After 1763, the successive ministries that set policy in London felt that England could no longer afford to be as easy-going as in the past. The empire was expensive; costly wars had been fought to acquire and defend it; still more money would have to be laid out in the future to garrison it. From the British point of view, much of the outlay had been made in the interests of the colonies, and the home government felt it to be only just that the colonists should share in the immense tax burden borne by British subjects at home. Moreover, when smuggling, which had been tolerated before the war, continued to be carried on during hostilities, it became an act of treason. Therefore, in 1764 Parliament passed the Sugar Act, which was intended to end this illegal trade as well as to produce a revenue, and in 1765 passed the Stamp Act, which it was hoped would raise 60,000 a year.
For the Americans this new and firmer policy could hardly have come at a more inauspicious time. The presence of the French in Canada had always driven the colonists toward the mother country. Now, with the common enemy expelled, the colonists felt free to assert themselves. The Sugar Act and the Stamp Act found them in the midst of a post-war business depression and in a touchy mood.

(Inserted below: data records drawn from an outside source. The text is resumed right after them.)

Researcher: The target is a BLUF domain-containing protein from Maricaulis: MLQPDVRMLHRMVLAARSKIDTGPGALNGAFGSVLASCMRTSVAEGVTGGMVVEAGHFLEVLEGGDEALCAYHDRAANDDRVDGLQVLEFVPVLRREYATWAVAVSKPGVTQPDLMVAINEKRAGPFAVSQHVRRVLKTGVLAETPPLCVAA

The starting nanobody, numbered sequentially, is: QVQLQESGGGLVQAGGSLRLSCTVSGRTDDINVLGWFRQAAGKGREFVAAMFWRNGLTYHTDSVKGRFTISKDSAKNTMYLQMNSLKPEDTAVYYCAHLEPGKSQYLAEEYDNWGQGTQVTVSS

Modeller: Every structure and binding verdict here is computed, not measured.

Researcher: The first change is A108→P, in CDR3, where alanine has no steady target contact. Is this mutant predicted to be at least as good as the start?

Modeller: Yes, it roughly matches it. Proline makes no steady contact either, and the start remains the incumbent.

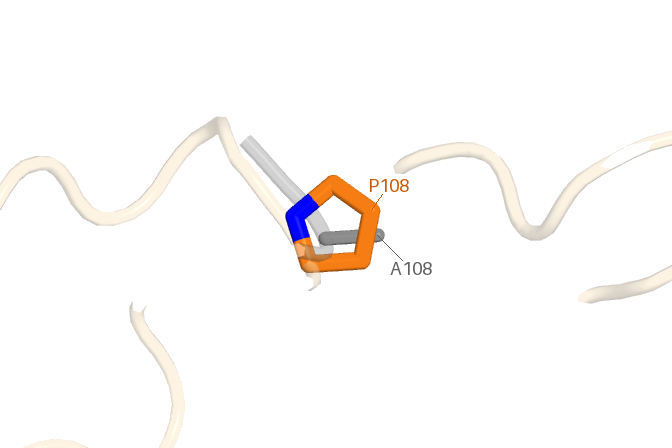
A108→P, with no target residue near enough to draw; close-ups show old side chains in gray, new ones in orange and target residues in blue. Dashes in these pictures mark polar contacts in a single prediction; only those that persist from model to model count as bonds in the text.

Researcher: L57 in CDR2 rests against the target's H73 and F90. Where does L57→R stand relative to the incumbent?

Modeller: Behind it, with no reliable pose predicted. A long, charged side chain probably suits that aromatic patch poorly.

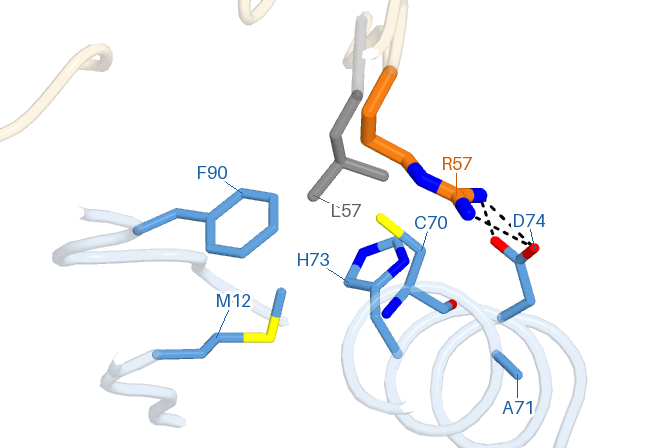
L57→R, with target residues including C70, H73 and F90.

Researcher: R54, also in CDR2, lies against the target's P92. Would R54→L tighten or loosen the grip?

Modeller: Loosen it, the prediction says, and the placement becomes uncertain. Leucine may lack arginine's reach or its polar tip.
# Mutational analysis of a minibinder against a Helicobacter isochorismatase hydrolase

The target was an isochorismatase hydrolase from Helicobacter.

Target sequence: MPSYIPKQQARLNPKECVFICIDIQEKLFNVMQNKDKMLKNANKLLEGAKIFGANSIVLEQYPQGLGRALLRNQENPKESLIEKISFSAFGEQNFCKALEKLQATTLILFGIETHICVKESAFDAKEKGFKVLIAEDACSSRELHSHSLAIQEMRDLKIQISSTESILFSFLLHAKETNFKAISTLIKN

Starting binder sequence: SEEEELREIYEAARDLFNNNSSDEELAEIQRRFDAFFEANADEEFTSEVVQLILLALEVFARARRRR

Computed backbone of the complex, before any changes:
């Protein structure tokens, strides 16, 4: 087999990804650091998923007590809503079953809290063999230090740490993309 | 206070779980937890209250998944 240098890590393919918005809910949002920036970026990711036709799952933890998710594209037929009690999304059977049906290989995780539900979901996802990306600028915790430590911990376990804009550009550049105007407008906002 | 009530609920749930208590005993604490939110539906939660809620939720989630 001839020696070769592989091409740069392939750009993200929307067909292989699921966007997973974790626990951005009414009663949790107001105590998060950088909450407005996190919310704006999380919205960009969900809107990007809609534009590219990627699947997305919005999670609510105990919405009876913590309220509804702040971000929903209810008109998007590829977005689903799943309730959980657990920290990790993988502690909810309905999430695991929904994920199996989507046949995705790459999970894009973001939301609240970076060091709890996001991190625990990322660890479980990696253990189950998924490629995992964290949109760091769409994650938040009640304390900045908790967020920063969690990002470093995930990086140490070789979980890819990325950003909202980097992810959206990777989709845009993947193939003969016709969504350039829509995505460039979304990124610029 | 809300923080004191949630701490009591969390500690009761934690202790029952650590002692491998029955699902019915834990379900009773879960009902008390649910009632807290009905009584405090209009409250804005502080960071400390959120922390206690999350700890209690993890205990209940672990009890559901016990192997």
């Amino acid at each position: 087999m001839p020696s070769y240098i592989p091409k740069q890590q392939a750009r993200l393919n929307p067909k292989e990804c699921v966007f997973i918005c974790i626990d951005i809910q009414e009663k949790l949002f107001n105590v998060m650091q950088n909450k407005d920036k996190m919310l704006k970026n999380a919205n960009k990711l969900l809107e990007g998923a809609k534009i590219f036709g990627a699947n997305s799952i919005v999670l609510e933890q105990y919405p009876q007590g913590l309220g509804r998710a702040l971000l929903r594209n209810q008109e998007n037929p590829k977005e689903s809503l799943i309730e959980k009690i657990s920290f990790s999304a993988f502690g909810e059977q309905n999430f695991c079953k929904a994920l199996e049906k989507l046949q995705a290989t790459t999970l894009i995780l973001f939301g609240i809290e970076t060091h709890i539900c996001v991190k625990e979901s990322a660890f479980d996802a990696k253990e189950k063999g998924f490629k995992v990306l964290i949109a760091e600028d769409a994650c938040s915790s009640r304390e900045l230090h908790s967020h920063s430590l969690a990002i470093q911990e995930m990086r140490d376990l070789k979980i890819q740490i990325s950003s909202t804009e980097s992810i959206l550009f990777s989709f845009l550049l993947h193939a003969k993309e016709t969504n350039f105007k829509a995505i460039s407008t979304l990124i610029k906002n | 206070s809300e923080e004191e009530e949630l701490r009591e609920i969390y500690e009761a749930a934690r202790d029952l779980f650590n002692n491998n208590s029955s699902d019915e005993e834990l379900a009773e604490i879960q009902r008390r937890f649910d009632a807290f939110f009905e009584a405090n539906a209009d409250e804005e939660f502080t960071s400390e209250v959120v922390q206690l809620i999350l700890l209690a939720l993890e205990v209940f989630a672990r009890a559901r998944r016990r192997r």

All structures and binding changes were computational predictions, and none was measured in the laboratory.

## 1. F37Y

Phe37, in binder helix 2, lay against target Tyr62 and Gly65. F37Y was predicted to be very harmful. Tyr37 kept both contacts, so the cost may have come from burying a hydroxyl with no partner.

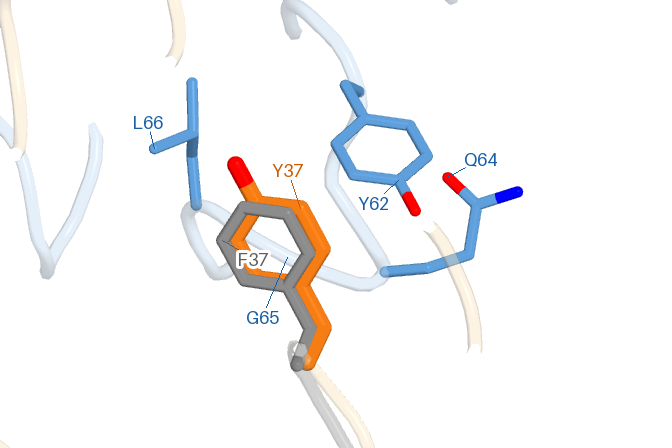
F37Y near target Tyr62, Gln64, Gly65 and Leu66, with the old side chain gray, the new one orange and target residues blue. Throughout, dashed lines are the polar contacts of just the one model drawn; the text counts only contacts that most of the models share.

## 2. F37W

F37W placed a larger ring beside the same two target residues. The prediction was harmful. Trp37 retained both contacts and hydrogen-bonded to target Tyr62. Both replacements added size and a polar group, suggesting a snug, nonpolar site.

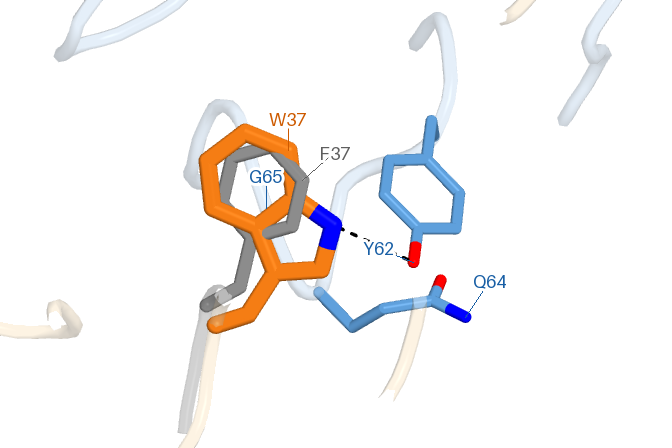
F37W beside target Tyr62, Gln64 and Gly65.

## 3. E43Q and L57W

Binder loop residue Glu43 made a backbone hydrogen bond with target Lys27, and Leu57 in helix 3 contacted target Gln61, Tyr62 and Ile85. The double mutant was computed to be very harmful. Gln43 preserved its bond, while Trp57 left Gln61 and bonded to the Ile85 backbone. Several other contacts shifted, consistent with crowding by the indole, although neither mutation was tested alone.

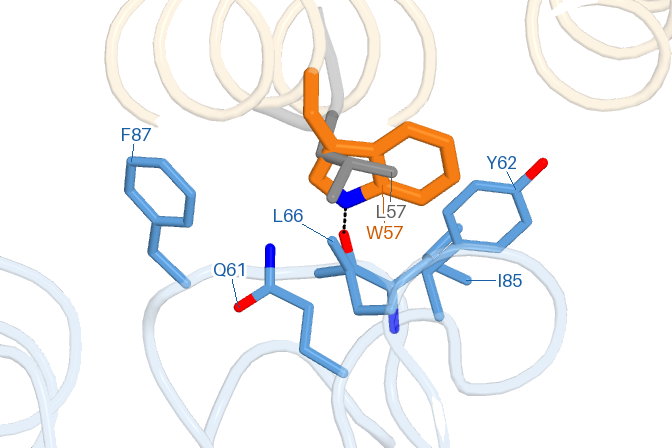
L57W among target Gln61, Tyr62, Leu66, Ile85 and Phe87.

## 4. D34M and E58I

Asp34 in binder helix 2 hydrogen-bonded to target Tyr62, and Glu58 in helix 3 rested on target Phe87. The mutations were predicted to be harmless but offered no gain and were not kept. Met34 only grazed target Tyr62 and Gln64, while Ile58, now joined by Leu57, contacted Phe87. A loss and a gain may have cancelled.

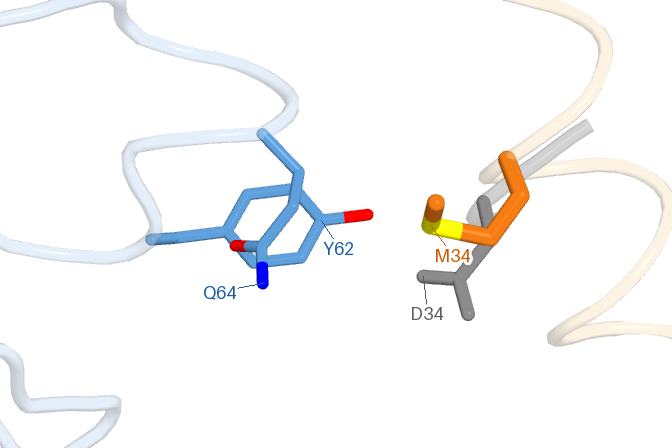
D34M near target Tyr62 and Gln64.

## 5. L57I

The colonists had always had to struggle to improve a currency supply that was inadequate to their needs; now the new taxes threatened to make this struggle even harder. Moreover, the illegal West Indies trade had long been one of the best sources of business profits and hard money for the northern colonies. Southern planters too, who were continually in debt to their British merchant creditors, were beginning to feel restive. And the Stamp Act, which affected all colonies in the same way, united them around a common grievance. The devices used to enforce the Sugar Act gave American merchants a legal issue which shrewd colonial lawyers were quick to exploit. In the past, colonial smugglers, when brought to trial could look forward to almost certain acquittal. American juries would not convict them. Now violators were to be tried in the vice-admiralty courts, which had no juries. The Americans felt that by losing the benefit of jury trials they were deprived of one of the fundamental rights of Englishmen, acquired over long centuries of struggle for liberty.